Pointing at the weapons technician, the skipper said, “Time for a skull session. In my quarters.”

The weapons tech was actually a physicist from Astro Corporation’s nanotechnology department, so tall he was continually banging his head on the hatches as he stepped through them, so young he looked like a teenager, but without the usual teenaged pose of sullen indifference. Instead, he was bright, cheerful, enthusiastic.

Yet he looked somber now as he ducked low enough to get through the hatch without thumping his straw-thatched head against the coaming.

“We’ll be at the decision point in a few minutes,” the captain said as he sat on his bunk and gestured the younger man to the only chair in the compartment.

“Eighteen minutes,” said the physicist, “and counting.”

“Is there any reason why we shouldn’t release the missiles then?”

The physicist’s pale blond brows rose questioningly. “The plan calls—”

“I know what the plan calls for,” the captain interrupted impatiently. “What I’m asking is, are the missiles ready to be released?”

“Yessir, they are. I checked them less than an hour ago.”

The captain looked into the youngster’s cool blue eyes. I can fire off the missiles and get us the hell out of here, he told himself.

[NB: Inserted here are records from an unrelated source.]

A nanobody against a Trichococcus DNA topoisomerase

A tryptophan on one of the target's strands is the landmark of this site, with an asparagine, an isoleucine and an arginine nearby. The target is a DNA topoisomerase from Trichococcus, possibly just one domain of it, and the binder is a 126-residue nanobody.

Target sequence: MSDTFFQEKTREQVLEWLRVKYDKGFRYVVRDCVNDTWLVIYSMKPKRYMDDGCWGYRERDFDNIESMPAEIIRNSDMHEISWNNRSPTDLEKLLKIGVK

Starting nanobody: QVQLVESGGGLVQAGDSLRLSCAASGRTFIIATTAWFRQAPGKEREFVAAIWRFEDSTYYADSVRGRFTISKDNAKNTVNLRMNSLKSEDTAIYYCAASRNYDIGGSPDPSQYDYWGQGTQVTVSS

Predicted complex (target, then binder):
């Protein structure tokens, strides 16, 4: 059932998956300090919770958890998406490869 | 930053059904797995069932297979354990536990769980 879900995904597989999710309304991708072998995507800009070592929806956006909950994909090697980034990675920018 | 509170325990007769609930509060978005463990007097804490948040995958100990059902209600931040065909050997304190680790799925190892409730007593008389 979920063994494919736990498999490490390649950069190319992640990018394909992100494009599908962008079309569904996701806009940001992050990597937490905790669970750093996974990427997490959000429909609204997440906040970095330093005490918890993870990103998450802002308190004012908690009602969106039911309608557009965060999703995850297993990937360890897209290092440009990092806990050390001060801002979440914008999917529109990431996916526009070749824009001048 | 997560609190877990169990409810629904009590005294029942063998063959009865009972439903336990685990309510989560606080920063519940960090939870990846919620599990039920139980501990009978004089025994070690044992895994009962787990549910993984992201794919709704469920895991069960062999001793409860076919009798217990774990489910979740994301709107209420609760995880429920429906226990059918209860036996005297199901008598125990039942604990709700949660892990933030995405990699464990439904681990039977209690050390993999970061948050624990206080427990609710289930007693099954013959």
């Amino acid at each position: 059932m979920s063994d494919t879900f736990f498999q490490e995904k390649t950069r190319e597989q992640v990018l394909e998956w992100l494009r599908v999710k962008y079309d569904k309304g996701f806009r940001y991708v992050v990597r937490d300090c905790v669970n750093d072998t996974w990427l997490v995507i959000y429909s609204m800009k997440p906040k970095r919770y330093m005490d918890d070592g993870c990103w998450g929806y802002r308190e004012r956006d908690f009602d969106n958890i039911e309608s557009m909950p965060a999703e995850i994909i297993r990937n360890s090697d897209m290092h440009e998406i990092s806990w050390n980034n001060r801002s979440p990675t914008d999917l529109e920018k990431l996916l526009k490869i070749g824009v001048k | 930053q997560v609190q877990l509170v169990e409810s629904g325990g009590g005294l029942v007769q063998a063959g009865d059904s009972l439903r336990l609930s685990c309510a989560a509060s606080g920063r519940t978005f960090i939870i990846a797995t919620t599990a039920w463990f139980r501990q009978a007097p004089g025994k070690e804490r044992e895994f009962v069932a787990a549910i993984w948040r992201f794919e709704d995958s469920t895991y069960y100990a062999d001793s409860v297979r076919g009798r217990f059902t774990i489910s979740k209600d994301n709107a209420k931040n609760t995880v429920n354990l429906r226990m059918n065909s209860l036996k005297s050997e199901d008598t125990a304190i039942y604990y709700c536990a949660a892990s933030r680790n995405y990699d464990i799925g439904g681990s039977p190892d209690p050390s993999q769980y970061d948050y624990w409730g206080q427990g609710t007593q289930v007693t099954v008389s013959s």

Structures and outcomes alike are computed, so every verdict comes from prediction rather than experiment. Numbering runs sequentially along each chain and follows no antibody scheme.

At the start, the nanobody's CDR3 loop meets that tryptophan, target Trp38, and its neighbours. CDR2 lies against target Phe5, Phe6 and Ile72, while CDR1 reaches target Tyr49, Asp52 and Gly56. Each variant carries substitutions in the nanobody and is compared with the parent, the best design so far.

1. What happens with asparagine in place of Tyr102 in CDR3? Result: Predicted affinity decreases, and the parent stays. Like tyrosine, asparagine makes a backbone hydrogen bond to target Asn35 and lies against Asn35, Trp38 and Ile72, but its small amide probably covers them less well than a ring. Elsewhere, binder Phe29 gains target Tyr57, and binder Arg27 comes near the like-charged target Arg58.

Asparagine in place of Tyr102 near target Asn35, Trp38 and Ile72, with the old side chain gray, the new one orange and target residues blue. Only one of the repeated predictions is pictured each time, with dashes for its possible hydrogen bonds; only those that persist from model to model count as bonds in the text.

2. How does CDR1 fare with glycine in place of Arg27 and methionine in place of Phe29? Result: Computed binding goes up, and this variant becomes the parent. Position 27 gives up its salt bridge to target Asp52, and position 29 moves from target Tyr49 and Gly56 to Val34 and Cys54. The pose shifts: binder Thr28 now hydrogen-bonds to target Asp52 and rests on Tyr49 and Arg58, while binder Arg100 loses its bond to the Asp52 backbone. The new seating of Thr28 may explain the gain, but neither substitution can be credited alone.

“But if we wait until the final release point their chances of getting to Vesta without being detected or intercepted are a whole lot better,” said the younger man.

“I understand that.”

“There’s no reason I can see for releasing them early.”

The captain said nothing, thinking that this kid was a typical scientist. As long as all the displays on the consoles were in the green he thought everything was fine. On the other hand, if I fire the missiles early and something goes wrong, he’ll tell his superiors that it was my fault.

“Very well,” he said at last. “I want you to calculate interim release points—”

“Interim?”

“Give me three more points along our approach path to Vesta where I can release those birds.”

“Three points short of the predetermined release point?”

“That’s right.”

The kid broke into a grin. “Oh, that’s easy. I can do that right here.” And he pulled his handheld from the breast pocket of his coveralls.